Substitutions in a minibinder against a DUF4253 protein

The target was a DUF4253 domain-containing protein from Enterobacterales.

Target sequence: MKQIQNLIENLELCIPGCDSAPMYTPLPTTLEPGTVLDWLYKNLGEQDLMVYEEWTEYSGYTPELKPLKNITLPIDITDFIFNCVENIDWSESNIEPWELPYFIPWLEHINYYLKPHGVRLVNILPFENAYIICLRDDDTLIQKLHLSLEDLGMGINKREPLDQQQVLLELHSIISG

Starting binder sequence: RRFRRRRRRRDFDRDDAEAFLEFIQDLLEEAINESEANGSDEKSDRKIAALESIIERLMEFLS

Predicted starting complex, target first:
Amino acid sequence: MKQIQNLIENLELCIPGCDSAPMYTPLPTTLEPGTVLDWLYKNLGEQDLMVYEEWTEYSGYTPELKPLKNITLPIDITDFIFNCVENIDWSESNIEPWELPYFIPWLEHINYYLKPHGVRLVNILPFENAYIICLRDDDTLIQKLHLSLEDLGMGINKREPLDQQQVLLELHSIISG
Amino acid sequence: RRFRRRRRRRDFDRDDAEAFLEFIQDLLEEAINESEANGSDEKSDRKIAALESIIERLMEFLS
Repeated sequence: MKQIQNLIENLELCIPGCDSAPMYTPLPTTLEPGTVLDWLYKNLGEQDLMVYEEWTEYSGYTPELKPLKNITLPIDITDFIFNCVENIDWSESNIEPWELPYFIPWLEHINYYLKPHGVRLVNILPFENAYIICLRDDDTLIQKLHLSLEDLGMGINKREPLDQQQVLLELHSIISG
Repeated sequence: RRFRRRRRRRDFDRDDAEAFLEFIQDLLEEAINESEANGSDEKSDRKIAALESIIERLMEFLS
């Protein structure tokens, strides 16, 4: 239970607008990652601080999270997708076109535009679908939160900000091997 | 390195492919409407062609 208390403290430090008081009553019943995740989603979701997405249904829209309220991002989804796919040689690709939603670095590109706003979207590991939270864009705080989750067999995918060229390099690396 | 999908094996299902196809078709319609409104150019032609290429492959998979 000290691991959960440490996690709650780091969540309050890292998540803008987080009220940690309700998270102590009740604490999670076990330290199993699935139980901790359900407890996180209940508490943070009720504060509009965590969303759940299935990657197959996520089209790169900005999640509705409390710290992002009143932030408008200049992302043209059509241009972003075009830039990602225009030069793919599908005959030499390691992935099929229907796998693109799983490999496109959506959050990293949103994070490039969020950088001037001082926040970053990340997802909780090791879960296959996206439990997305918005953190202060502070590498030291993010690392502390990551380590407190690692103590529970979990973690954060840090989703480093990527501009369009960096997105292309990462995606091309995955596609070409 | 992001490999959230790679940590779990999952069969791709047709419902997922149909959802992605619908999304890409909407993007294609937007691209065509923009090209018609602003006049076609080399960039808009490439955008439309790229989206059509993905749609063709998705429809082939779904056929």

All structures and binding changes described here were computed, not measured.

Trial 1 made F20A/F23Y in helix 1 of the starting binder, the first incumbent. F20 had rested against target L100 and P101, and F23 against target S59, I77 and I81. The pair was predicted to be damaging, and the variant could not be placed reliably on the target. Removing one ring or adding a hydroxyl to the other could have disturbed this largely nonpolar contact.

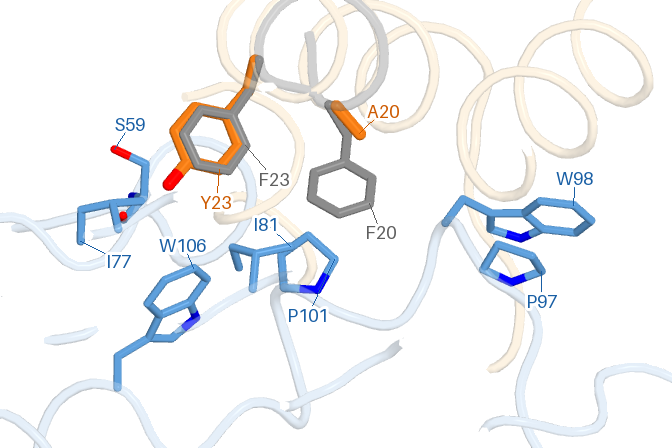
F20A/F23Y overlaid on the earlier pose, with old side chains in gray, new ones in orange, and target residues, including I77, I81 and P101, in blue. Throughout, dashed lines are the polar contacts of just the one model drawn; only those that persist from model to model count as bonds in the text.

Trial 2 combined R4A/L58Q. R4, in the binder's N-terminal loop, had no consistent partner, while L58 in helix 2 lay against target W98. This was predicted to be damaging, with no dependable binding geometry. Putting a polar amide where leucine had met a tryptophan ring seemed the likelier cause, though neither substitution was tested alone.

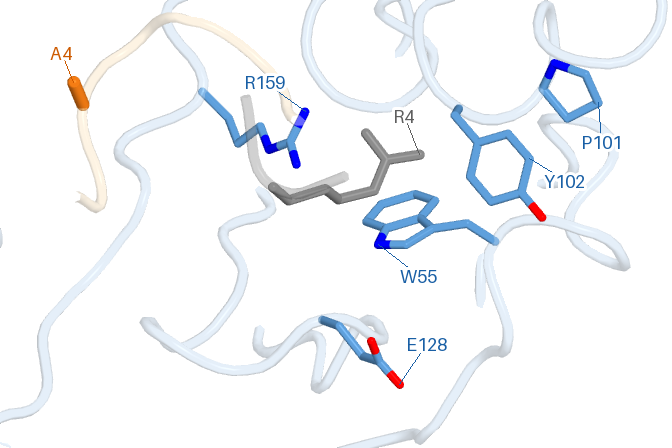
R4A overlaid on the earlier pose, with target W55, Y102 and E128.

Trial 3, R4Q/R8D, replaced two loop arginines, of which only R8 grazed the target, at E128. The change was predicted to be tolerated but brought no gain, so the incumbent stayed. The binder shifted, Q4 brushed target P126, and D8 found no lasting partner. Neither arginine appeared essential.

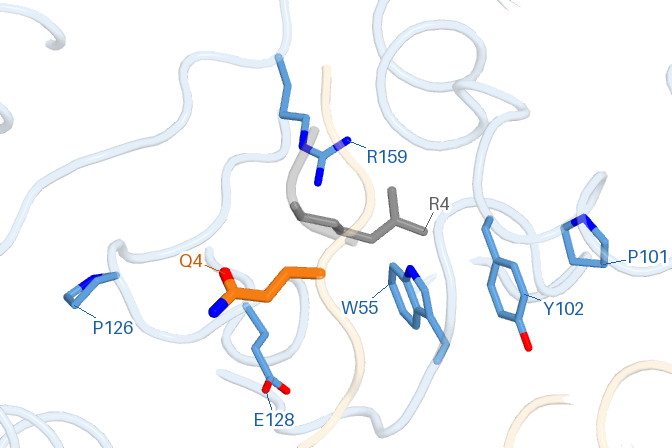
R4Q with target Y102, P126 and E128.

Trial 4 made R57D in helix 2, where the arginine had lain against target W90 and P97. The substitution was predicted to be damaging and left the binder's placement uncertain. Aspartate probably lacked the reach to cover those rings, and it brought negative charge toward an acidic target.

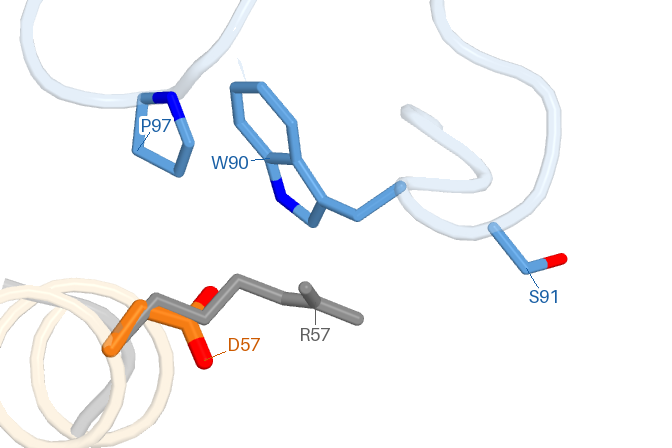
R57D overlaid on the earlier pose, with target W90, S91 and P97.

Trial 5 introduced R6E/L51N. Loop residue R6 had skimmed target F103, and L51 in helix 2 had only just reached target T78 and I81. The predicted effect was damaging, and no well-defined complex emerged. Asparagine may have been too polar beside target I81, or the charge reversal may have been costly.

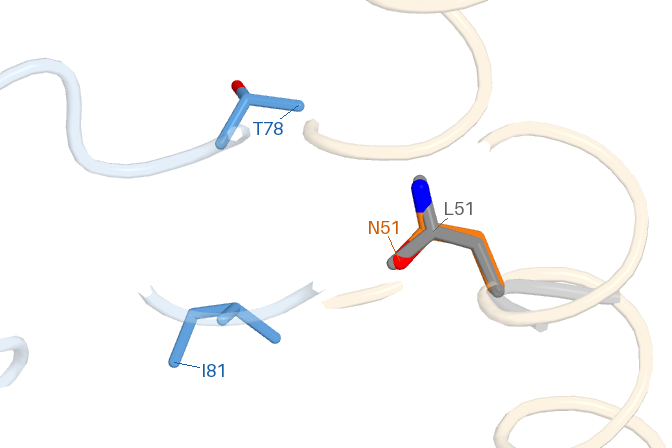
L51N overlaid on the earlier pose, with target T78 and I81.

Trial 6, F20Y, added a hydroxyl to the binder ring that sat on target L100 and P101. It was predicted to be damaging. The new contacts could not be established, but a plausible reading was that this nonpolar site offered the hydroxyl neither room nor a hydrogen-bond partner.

━━━━━━━━

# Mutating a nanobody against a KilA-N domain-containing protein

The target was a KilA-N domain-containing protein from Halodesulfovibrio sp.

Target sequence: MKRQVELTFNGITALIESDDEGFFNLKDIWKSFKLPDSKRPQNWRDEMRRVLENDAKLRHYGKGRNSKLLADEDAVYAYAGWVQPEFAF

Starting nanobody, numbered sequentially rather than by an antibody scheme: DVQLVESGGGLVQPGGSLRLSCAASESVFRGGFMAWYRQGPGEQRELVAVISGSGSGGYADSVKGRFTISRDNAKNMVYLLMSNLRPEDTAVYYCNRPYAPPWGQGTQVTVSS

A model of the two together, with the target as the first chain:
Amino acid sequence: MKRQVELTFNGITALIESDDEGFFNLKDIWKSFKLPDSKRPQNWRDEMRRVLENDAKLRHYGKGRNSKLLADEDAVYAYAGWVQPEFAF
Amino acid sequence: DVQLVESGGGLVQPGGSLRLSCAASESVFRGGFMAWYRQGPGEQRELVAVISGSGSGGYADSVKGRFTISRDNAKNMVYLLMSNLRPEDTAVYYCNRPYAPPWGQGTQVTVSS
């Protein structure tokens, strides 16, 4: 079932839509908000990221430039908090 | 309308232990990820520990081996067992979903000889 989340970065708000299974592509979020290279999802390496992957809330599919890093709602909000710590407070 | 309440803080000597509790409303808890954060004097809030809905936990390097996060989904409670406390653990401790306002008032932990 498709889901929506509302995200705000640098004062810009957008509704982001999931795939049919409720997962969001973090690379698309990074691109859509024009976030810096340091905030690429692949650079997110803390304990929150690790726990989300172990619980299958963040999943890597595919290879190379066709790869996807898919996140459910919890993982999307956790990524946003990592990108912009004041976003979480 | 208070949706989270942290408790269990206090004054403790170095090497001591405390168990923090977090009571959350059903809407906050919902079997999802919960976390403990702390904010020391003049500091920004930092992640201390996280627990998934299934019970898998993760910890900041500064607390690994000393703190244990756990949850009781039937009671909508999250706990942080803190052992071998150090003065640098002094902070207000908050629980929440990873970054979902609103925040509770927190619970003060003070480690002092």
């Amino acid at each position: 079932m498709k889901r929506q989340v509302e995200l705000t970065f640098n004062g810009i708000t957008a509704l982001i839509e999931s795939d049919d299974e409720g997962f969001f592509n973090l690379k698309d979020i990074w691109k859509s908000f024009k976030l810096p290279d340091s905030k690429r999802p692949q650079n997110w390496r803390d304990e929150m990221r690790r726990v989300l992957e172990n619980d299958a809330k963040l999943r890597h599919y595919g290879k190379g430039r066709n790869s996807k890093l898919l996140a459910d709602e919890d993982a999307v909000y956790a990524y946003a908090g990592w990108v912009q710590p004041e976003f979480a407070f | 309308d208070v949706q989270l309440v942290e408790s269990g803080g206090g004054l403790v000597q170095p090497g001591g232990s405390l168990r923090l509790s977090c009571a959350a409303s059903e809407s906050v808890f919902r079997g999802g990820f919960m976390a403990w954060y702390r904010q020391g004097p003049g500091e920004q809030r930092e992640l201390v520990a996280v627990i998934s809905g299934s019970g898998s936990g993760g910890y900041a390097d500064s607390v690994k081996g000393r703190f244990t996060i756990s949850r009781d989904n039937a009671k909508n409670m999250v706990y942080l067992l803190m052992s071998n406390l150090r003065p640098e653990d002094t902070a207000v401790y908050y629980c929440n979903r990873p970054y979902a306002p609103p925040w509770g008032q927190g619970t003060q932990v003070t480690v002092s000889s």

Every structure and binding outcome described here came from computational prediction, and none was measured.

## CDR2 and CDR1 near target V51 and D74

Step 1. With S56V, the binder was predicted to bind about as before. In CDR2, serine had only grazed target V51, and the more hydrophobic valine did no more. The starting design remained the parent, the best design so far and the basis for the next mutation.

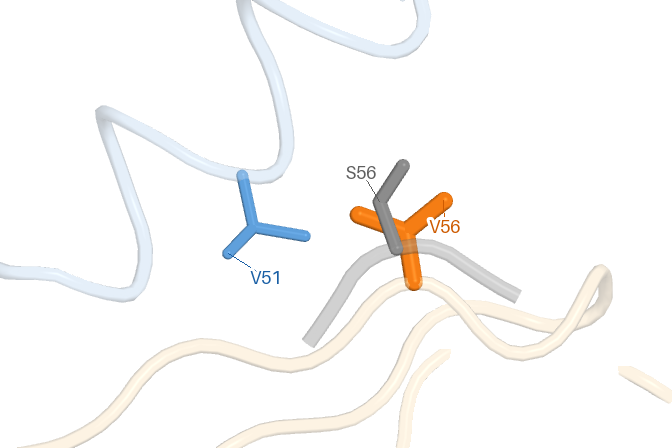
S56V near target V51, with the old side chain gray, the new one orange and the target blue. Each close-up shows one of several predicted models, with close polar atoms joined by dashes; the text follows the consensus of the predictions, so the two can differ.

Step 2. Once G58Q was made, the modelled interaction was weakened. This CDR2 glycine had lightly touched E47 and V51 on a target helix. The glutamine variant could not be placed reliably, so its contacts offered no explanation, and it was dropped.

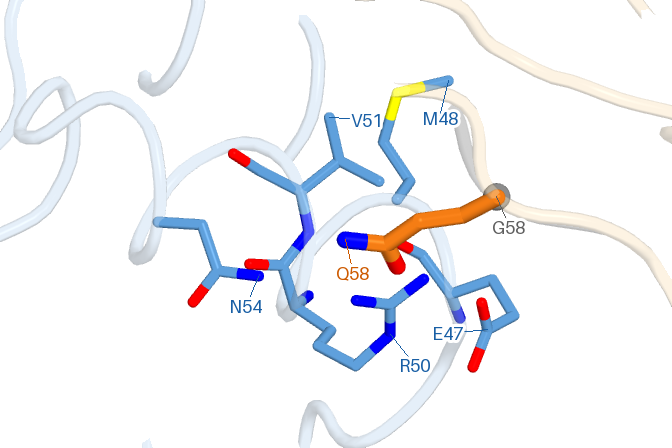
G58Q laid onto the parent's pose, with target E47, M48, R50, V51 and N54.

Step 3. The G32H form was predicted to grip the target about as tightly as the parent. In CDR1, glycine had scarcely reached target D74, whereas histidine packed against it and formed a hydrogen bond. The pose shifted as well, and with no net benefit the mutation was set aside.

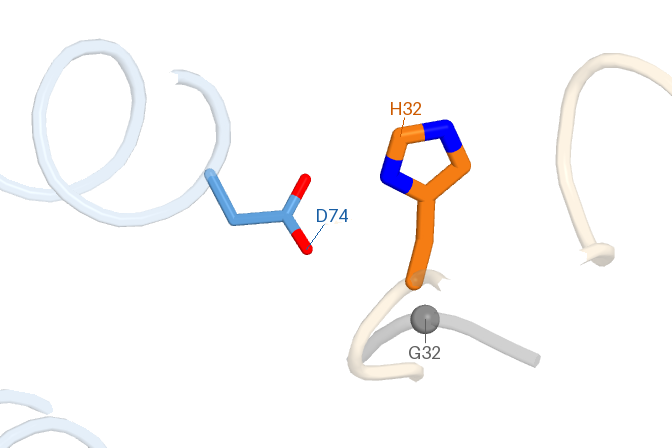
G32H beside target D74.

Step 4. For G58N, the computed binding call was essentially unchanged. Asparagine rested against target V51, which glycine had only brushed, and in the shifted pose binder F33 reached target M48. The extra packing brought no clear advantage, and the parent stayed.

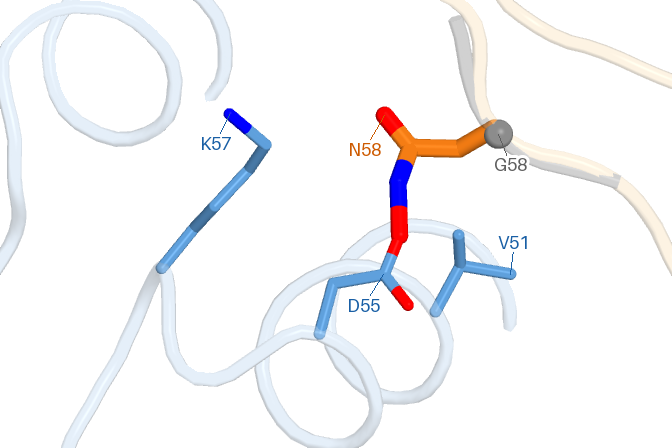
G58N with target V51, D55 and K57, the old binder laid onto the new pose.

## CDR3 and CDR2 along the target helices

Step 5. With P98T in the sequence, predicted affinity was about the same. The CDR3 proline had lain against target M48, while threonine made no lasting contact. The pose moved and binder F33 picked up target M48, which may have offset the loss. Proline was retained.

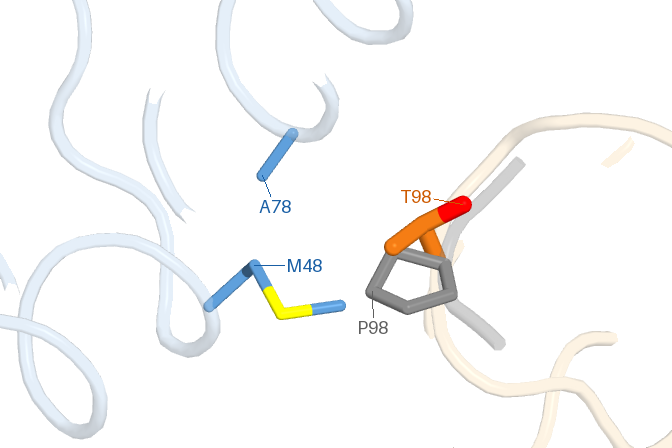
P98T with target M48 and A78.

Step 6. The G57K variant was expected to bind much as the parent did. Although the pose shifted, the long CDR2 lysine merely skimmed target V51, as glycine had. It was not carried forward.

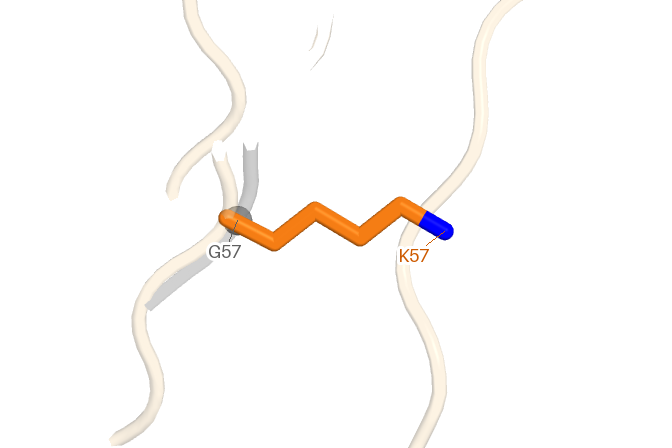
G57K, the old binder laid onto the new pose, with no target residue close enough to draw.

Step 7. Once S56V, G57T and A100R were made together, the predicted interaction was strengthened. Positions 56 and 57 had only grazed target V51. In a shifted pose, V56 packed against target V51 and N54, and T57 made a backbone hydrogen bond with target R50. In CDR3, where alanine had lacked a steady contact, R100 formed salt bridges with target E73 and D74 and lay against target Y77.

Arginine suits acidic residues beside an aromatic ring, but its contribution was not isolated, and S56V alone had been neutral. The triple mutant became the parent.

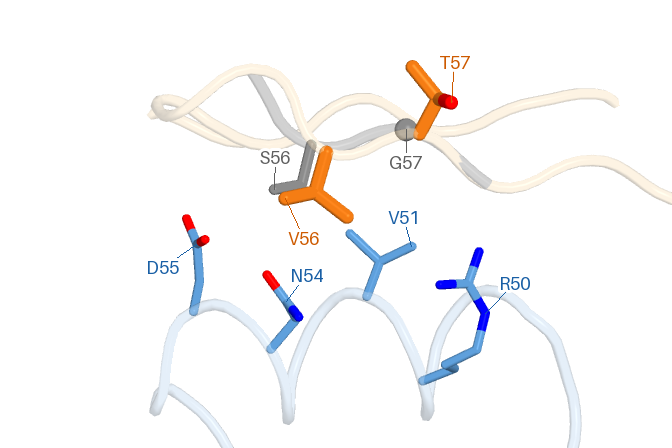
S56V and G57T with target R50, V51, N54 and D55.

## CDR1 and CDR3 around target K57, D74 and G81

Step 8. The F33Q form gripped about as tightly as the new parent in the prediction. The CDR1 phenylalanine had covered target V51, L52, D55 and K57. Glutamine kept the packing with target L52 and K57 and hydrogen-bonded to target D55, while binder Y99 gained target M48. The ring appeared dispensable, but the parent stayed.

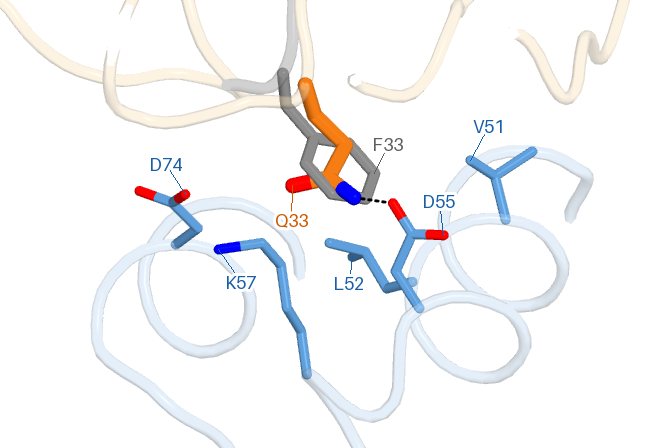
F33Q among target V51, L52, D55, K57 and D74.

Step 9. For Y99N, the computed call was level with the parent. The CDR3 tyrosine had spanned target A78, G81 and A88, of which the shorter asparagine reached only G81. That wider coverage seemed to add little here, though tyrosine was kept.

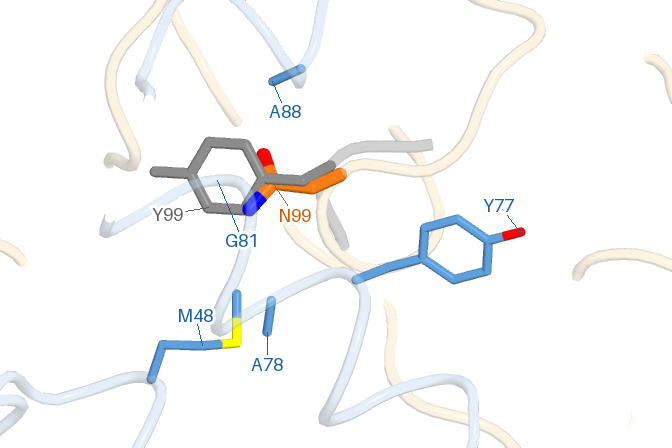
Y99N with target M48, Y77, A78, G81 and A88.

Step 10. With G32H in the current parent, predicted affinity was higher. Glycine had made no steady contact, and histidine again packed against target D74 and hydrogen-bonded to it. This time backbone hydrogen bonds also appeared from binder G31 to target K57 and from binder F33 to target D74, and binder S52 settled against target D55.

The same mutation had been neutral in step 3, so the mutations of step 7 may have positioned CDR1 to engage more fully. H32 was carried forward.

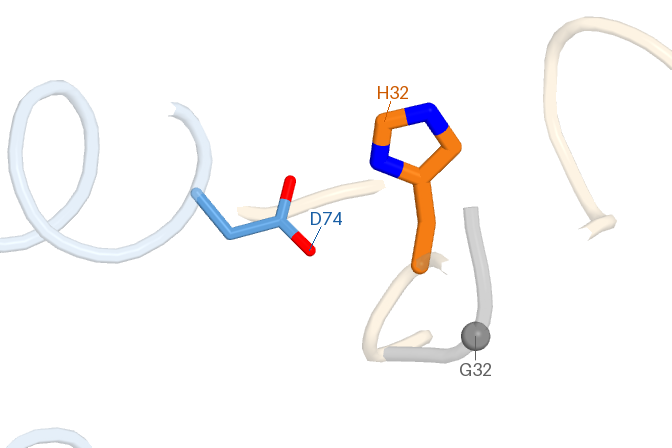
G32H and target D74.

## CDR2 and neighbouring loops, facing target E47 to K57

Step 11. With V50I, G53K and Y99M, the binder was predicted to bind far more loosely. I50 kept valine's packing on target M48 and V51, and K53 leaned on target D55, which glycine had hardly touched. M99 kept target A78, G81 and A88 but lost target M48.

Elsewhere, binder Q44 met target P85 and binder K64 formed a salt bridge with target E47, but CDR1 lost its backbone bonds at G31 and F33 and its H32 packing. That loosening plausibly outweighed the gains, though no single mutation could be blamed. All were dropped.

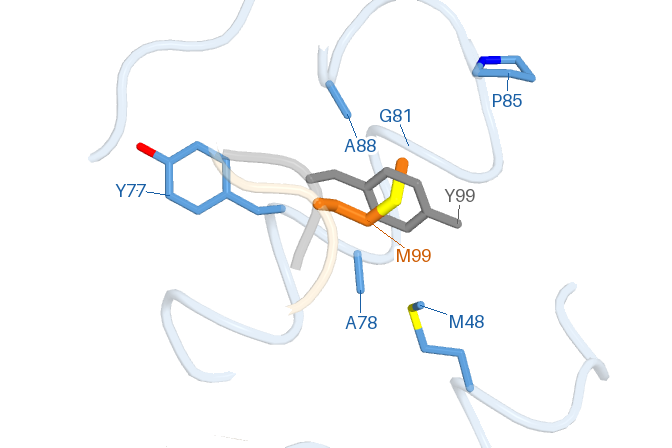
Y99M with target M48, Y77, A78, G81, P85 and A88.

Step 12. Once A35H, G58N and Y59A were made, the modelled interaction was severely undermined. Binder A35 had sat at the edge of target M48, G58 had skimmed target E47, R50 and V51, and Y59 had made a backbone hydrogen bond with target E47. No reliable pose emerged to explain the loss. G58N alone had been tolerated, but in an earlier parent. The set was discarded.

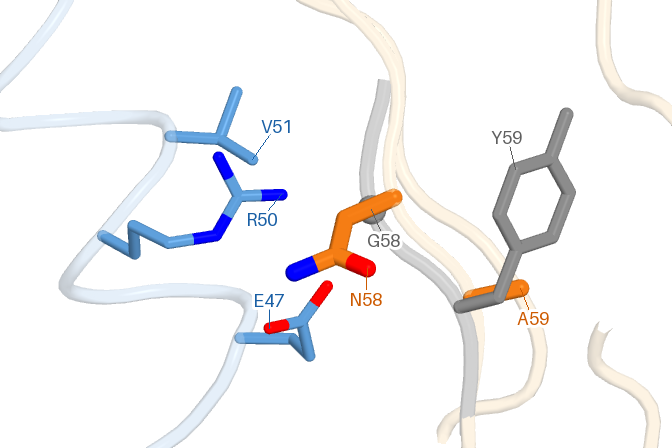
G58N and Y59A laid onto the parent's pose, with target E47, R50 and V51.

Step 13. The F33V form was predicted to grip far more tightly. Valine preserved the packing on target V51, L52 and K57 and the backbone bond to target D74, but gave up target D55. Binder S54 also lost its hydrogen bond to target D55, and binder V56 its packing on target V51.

━━━━━━━━

*Activity:* If a line in the records above contains the string "also", copy that line out.

*Task result:*
Step 10. With G32H in the current parent, predicted affinity was higher. Glycine had made no steady contact, and histidine again packed against target D74 and hydrogen-bonded to it. This time backbone hydrogen bonds also appeared from binder G31 to target K57 and from binder F33 to target D74, and binder S52 settled against target D55.
Step 13. The F33V form was predicted to grip far more tightly. Valine preserved the packing on target V51, L52 and K57 and the backbone bond to target D74, but gave up target D55. Binder S54 also lost its hydrogen bond to target D55, and binder V56 its packing on target V51.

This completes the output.